Senate Democrats must filibuster Neil Gorsuch’s nomination to the Supreme Court. Here’s why: First, it’s a stolen seat—Republicans kept it open for over a year without even holding hearings on Obama’s nominee. Second, letting a president whose legitimacy is in question take it without a fight would validate the GOP’s disdain for the norms have made our government functional. Third, the Democratic base is demanding it.
But most importantly, Democrats should block Gorsuch because they have nothing to lose but an undemocratic remnant of a bygone era known as the filibuster. And while the filibuster protects the minority, in the long run, it’s more likely to benefit Republicans than Democrats.
The hazard in blocking Gorsuch is that Senate Majority Leader Mitch McConnell vowed that he would kill the filibuster for Supreme Court nominees if Democrats go that route. He may or may not have the votes, but Democrats should call his bluff because making the Senate more democratic isn’t a bad thing.
Most people believe the filibuster was intended by the founders to slow the upper body’s deliberative process and give the minority more rights than it enjoys in the House. The classic formulation is that the House is supposed to be the legislature’s gas pedal, and the Senate is its brakes.
But Georgetown political scientist Sarah Binder says that none of that is true. Senators do enjoy longer terms than members of the House in part to insulate them from public passions, but the filibuster was born of an error—it was an unintended consequence of an 1805 effort by then–Vice President Aaron Burr, freshly indicted for killing Alexander Hamilton in a duel, to streamline the body’s rules. (It’s somewhat ironic given that the “reform” resulted in a legislative body that’s often unable to legislate.) And although that rule change made filibusters possible, the Senate mostly operated according to majority rule through the first half of the 19th century.
Since then, a number of attempts to get rid of the filibuster have gone nowhere. According to Binder, “Senate leaders tried and failed repeatedly over the course of the 19th and early 20th centuries” to reinstate majority rule, but “gave up their quest for reform when they saw that opponents would kill it by filibuster—putting the majority’s other priorities at risk.”
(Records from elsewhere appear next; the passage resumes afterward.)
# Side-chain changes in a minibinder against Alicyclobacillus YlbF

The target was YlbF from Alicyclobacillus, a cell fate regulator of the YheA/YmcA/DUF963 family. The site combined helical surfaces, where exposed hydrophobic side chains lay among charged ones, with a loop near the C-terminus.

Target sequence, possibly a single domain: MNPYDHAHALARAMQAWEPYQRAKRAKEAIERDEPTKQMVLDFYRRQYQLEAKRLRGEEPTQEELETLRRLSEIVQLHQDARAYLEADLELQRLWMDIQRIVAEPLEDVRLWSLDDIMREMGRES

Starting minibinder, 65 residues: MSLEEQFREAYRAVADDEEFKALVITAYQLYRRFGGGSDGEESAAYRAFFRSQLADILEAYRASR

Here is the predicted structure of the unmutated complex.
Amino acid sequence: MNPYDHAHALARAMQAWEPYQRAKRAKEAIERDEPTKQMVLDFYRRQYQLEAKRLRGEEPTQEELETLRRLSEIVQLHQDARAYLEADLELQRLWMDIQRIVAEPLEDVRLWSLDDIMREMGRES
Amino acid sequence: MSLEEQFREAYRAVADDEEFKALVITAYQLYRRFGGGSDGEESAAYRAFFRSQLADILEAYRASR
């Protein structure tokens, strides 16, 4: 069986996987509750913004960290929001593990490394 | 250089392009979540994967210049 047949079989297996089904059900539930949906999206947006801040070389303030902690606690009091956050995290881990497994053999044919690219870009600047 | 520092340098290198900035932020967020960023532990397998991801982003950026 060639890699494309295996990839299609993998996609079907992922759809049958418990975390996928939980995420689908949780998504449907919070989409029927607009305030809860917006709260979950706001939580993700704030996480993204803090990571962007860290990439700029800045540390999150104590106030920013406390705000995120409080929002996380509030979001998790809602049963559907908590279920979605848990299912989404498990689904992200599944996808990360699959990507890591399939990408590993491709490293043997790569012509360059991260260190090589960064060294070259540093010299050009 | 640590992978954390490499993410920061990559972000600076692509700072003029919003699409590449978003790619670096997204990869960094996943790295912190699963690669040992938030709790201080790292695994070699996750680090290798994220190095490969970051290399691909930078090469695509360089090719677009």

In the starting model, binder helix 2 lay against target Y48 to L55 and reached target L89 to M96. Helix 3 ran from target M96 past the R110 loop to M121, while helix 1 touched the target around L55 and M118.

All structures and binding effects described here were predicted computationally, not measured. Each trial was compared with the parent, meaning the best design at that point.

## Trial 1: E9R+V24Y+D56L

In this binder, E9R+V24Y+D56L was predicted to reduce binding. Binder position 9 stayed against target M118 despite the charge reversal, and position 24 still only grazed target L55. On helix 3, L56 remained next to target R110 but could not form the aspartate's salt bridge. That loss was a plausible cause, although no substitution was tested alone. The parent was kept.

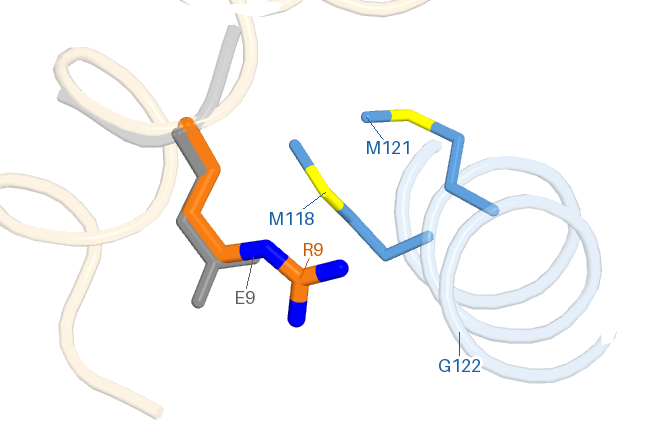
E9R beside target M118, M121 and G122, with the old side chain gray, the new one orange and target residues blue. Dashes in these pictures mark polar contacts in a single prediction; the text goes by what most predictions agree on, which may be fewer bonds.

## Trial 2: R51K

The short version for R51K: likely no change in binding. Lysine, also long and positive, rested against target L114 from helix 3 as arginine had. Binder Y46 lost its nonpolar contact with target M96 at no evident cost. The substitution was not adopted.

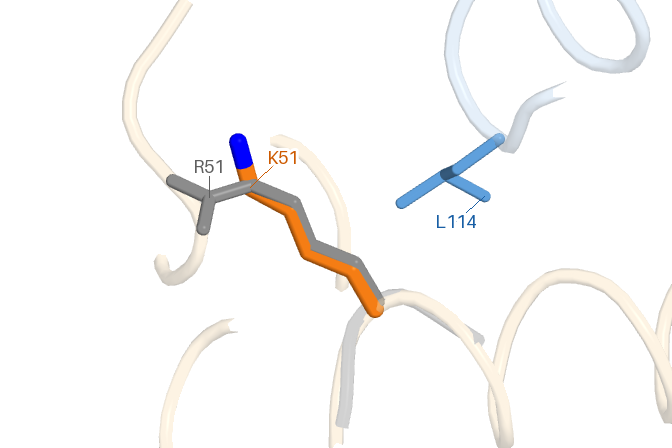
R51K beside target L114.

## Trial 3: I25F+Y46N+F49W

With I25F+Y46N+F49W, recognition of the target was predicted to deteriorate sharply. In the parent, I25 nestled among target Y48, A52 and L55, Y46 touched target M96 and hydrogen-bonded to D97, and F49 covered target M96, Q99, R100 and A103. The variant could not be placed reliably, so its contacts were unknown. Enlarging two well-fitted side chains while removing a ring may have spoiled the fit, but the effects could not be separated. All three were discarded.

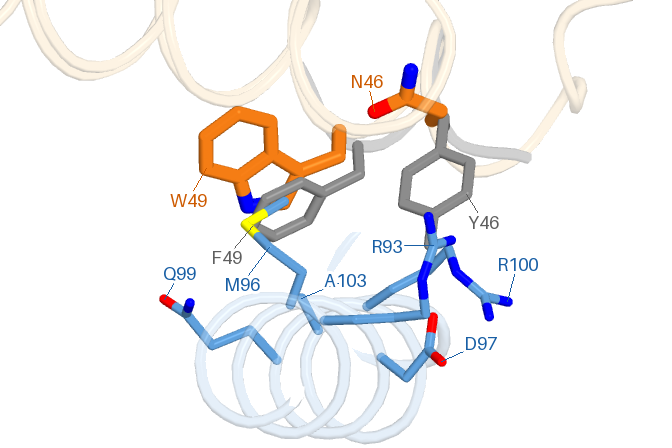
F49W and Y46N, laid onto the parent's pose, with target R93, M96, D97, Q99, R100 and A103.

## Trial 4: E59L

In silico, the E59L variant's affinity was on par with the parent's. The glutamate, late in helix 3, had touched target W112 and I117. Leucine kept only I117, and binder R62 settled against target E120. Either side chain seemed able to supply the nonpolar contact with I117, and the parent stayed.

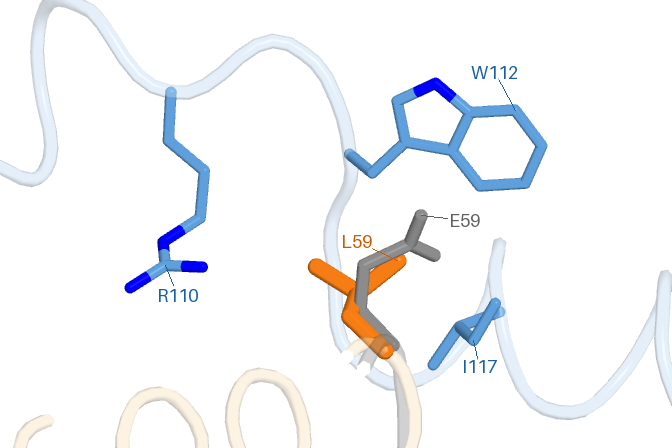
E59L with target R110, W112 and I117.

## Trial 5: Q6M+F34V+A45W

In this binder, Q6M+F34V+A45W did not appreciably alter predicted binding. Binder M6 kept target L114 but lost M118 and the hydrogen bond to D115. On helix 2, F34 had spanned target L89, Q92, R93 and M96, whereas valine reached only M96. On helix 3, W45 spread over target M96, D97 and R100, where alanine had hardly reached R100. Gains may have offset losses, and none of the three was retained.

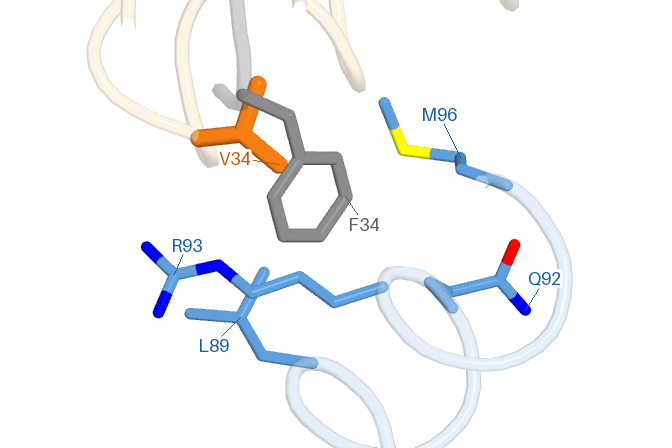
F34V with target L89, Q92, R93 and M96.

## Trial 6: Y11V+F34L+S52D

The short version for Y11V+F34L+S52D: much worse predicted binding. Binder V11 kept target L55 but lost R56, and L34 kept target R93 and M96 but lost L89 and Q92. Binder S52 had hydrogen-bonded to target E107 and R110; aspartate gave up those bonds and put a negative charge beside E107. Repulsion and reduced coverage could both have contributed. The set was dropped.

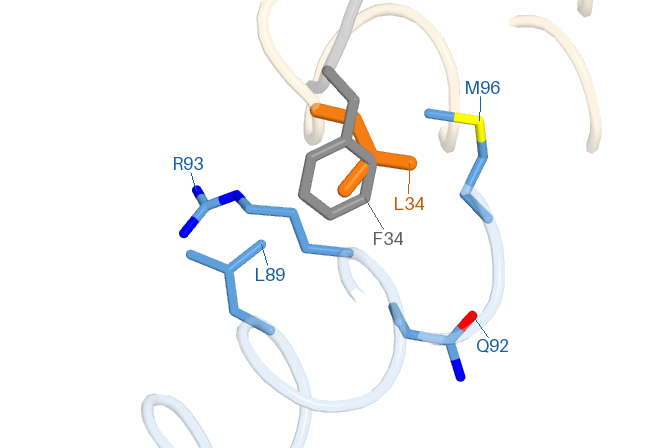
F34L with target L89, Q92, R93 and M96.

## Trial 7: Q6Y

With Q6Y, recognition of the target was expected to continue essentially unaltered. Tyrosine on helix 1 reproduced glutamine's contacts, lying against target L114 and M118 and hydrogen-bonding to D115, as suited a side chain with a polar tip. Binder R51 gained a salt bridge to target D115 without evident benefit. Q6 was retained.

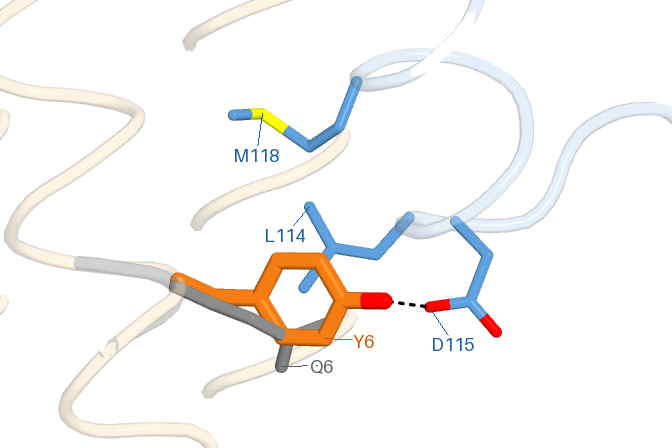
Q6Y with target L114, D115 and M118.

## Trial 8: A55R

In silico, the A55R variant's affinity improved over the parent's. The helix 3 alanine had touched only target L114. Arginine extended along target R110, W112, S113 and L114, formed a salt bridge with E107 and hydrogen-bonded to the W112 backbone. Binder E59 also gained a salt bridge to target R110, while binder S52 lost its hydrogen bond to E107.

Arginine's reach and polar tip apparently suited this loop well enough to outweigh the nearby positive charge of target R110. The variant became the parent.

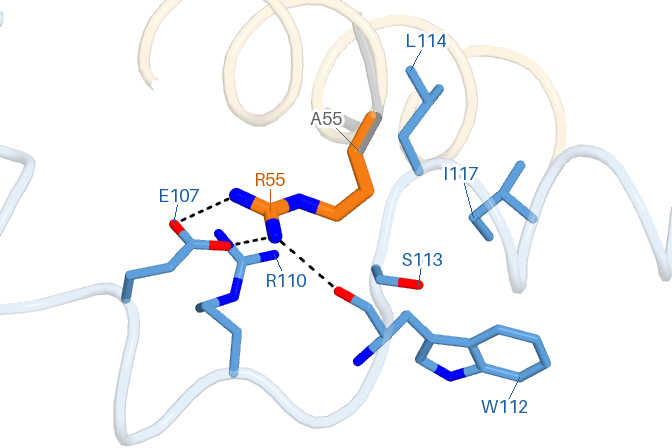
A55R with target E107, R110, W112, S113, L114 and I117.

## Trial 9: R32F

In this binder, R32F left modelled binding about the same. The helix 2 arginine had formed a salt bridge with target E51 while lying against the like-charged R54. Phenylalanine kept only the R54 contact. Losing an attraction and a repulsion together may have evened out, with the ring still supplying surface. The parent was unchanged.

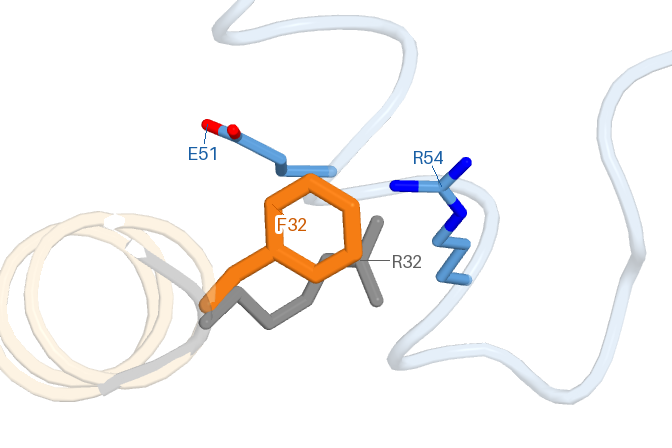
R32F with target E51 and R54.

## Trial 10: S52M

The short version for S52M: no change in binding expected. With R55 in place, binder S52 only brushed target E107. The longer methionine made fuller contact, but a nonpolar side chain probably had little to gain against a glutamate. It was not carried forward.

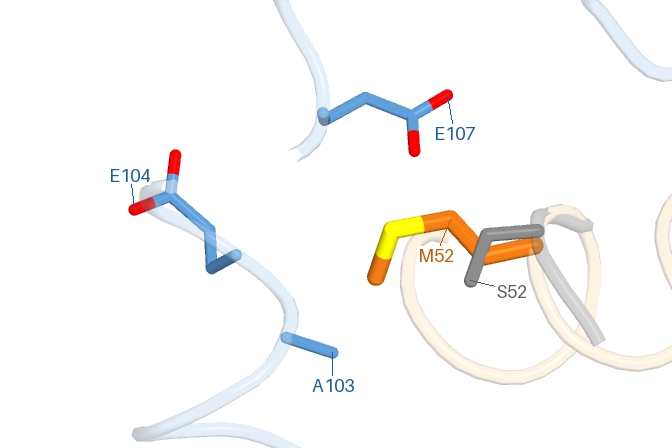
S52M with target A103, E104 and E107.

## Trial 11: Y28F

But in a rare bout of reform in 1917, the Senate finally enacted cloture, which allows a super-majority to cut off debate and end a filibuster—the origin of what’s often described as today’s “60-vote threshold.” (This means that lawmakers need not actually hold the floor reading from the phone book to filibuster like they do in the movies.) But it only became routine for legislation to require 60 votes in recent years. As the graphic from Talking Points Memo below shows, prior to the 1970s, filibusters were very rare—they typically numbered in the single digits in each Congress. Over the next three decades, their use increased, but they were still rare enough for the body to function. It was only in recent years that they’ve become routine, and made the “world’s greatest deliberative body” largely dysfunctional.